═══ Exercise inputs ═══

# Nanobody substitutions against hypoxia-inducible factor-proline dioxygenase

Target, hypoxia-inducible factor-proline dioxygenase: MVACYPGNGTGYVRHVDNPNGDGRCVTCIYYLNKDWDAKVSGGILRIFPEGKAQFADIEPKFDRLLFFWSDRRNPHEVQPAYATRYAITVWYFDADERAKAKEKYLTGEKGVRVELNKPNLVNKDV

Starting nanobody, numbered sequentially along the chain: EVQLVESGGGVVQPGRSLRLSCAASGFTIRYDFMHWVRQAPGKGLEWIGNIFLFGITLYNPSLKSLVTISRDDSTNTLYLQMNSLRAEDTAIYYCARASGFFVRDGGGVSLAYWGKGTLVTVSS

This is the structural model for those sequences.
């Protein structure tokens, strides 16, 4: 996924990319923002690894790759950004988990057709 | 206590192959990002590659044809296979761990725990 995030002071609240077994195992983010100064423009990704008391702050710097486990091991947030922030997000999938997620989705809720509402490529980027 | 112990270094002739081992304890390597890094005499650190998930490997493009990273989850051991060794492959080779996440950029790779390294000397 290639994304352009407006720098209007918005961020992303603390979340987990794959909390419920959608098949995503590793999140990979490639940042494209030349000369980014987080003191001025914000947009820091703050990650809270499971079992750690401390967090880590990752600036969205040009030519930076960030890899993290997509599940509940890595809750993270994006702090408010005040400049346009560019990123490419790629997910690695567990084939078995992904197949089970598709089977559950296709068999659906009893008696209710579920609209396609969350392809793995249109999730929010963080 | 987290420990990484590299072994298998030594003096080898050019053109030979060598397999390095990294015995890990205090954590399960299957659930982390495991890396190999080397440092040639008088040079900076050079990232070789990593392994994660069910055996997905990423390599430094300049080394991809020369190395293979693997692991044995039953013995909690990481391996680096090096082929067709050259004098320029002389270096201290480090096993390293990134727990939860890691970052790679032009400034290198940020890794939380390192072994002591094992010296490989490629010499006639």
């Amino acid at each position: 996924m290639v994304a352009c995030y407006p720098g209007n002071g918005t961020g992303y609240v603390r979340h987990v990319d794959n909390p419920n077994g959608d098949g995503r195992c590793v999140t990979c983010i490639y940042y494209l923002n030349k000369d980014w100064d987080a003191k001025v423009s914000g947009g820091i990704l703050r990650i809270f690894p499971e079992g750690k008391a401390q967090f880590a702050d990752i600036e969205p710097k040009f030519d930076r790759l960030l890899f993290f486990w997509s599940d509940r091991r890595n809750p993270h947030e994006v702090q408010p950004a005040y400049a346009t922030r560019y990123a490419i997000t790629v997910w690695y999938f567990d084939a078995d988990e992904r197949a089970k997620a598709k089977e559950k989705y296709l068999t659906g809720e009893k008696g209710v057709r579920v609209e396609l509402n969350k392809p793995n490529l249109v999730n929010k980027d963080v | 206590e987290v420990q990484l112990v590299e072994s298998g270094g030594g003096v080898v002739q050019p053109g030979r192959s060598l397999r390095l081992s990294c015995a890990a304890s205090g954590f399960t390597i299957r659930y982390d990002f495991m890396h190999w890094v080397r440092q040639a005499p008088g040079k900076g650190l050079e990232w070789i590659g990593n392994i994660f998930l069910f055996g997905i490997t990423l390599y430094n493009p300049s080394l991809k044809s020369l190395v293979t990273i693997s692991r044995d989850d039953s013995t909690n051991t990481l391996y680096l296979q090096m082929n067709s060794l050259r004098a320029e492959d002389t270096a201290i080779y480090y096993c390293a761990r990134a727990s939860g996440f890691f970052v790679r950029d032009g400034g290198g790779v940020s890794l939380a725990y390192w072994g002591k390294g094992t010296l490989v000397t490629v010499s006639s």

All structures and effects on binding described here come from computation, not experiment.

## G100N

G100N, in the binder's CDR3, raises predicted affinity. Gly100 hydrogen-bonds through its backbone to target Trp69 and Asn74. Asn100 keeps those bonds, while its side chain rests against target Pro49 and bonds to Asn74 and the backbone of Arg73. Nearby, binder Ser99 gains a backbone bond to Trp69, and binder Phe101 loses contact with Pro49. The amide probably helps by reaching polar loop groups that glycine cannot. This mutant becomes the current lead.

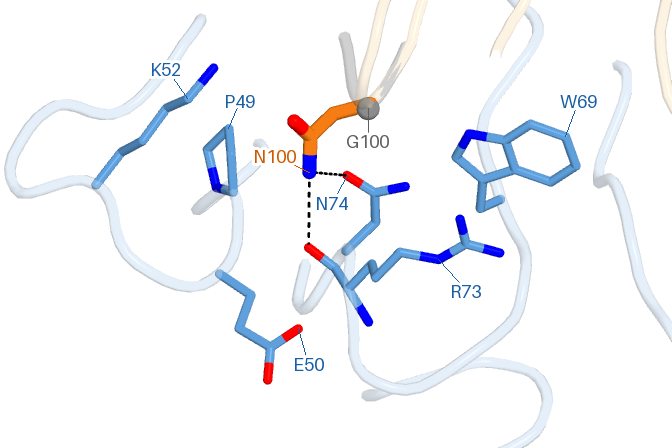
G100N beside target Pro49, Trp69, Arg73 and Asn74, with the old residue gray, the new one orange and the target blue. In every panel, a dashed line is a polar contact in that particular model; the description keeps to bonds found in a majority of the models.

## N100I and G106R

═══

- Work instruction
Return only the number of lines in the data that contain "inducible".

- Response below
2